With Billings at the helm, the snowboard and skateboard programs at SSWSC have grown, facilities have improved and the coaches have never been more educated. 

“She’s just put in an incredible amount of energy into the club, top to bottom,” SSWSC Athletic Director Dave Stewart. “For me, the biggest legacy is recruiting and training this high quality staff. If you look at the coaches she has, I believe she put together the highest quality coaching staff for snowboarding in the country.”



Billings has hired most of the current snowboarding coaches and fought to get donors and fundraising money to send them to expensive training courses. The knowledge and success of the snowboard staff helped the SSWSC earn Snowboarding Club of the Year by US Ski and Snowboard in 2017. 

“That was a big accomplishment,” Billings said. “We were recognized. I say ‘we’ because it’s not just me. It takes everybody to make a great program, obviously with a lot of help from the head coaches.”

Some of the more obvious things Billings leaves behind include the terrain park at Howelsen Hill Ski Area that is home to jumps and features that are friendly for kids of all sizes, ages and abilities. She was also the founder of Slash and Burn, the banked slalom event now held at Steamboat Resort put on by the SSWSC and Powder Tools. 
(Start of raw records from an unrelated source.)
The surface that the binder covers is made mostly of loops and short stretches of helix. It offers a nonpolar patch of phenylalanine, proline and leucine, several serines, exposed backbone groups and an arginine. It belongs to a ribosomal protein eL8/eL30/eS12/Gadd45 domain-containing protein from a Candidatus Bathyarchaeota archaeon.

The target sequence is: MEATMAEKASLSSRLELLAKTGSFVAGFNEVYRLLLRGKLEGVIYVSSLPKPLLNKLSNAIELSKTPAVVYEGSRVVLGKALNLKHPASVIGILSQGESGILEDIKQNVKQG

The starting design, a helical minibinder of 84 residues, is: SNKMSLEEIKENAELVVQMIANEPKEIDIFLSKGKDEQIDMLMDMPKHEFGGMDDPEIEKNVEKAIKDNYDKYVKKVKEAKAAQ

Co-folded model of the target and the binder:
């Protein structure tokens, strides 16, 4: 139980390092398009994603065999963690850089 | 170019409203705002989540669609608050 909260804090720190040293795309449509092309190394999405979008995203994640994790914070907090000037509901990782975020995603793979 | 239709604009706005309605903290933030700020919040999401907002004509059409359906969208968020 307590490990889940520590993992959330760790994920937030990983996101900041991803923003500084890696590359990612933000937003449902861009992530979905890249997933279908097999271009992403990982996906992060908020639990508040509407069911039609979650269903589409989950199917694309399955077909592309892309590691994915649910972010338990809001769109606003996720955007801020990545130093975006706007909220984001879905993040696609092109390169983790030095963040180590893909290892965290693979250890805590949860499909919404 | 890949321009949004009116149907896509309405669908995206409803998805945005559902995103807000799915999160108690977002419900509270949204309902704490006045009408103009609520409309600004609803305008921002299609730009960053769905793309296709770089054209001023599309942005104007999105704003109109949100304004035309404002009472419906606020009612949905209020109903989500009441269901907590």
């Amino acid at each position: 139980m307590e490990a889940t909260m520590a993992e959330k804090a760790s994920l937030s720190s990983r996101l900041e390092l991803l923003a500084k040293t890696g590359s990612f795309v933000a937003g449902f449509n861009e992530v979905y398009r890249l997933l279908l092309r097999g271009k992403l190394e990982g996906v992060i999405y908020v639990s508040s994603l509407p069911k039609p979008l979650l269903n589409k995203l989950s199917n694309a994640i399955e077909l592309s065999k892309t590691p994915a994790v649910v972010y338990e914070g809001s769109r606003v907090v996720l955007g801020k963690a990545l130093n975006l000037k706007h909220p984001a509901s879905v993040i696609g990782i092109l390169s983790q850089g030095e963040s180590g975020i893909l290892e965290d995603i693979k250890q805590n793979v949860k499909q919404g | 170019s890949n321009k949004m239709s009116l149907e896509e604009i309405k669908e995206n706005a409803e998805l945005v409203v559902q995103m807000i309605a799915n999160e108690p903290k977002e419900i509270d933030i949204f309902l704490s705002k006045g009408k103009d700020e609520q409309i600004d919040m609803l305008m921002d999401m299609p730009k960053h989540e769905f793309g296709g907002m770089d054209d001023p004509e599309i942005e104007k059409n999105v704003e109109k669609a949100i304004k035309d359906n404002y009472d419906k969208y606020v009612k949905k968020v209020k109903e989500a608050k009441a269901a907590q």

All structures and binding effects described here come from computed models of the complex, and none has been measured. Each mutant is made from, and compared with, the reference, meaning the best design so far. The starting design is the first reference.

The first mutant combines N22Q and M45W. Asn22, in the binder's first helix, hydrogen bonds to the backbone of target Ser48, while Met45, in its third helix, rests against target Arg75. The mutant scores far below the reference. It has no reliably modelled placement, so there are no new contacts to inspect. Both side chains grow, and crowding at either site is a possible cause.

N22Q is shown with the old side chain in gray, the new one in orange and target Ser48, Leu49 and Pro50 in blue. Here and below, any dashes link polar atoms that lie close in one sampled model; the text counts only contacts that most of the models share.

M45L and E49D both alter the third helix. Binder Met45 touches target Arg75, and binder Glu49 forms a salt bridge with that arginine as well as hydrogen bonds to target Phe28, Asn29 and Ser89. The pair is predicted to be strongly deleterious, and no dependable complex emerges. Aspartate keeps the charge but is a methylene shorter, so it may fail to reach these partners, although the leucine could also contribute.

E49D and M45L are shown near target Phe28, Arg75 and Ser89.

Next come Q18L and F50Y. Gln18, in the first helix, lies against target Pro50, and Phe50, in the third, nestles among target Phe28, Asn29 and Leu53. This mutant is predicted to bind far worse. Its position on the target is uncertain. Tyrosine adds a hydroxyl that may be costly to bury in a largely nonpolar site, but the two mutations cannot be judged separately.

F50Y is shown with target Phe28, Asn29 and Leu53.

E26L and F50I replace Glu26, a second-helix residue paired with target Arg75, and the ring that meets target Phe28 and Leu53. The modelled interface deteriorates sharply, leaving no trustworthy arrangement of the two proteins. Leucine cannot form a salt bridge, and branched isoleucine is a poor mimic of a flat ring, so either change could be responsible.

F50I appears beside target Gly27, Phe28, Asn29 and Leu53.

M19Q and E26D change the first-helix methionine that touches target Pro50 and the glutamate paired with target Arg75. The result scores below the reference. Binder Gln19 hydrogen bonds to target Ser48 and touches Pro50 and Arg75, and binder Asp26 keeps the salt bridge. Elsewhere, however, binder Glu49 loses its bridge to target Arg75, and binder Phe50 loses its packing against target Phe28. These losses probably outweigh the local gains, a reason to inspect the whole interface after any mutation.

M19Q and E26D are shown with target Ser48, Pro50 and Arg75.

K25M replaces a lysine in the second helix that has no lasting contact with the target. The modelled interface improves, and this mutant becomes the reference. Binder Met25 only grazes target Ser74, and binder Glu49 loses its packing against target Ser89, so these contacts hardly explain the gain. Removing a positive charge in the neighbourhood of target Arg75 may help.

Seven years ago, the SSWSC hosted a United States of America Snowboard and Freeski Association (USASA) banked slalom event. The course took so much time, money and effort to create that Billings came up with the idea of hosting a local’s race on the course when USASA was done with it. With that, Slash and Burn was born. Billings has also been a huge proponent behind keeping the halfpipe at Steamboat Resort by finding funding and donors.

Stewart said Billings had a “whatever it takes approach” when it came to improving the snowboard program. 

While Billings has been coaching and directing the club for a decade, her involvement goes back much further. She competed with the SSWSC when she was younger before becoming a U.S. snowboard team member. 

Schaffrick’s story is similar. She, too, grew up in Steamboat and competed for the club. Like Billings, Schaffrick competed for the U.S. National team. When she was done competing, she sought out coaching as a way to stay connected to the sport. She joined the SSWSC coaching staff in 2016 and has held the head freestyle snowboard coach position for four years. 

Maddy Schaffrick, formerly the head freestyle snowboarding coach at the Steamboat Springs Winter Sports Club, is taking on the role as director of Snowboarding.
Courtesy Photo

Billings felt it was important to pass on the program to someone who knew it well and cared about it as much as she did. She thinks Schaffrick is the perfect fit.

“She has that hands-on experience with the club, with our families, with the athletes, and she’s also learned a lot form Tori over the last few years,” Stewart said. “She’s worked directly with her and is ready to step up into that role and carry that forward.”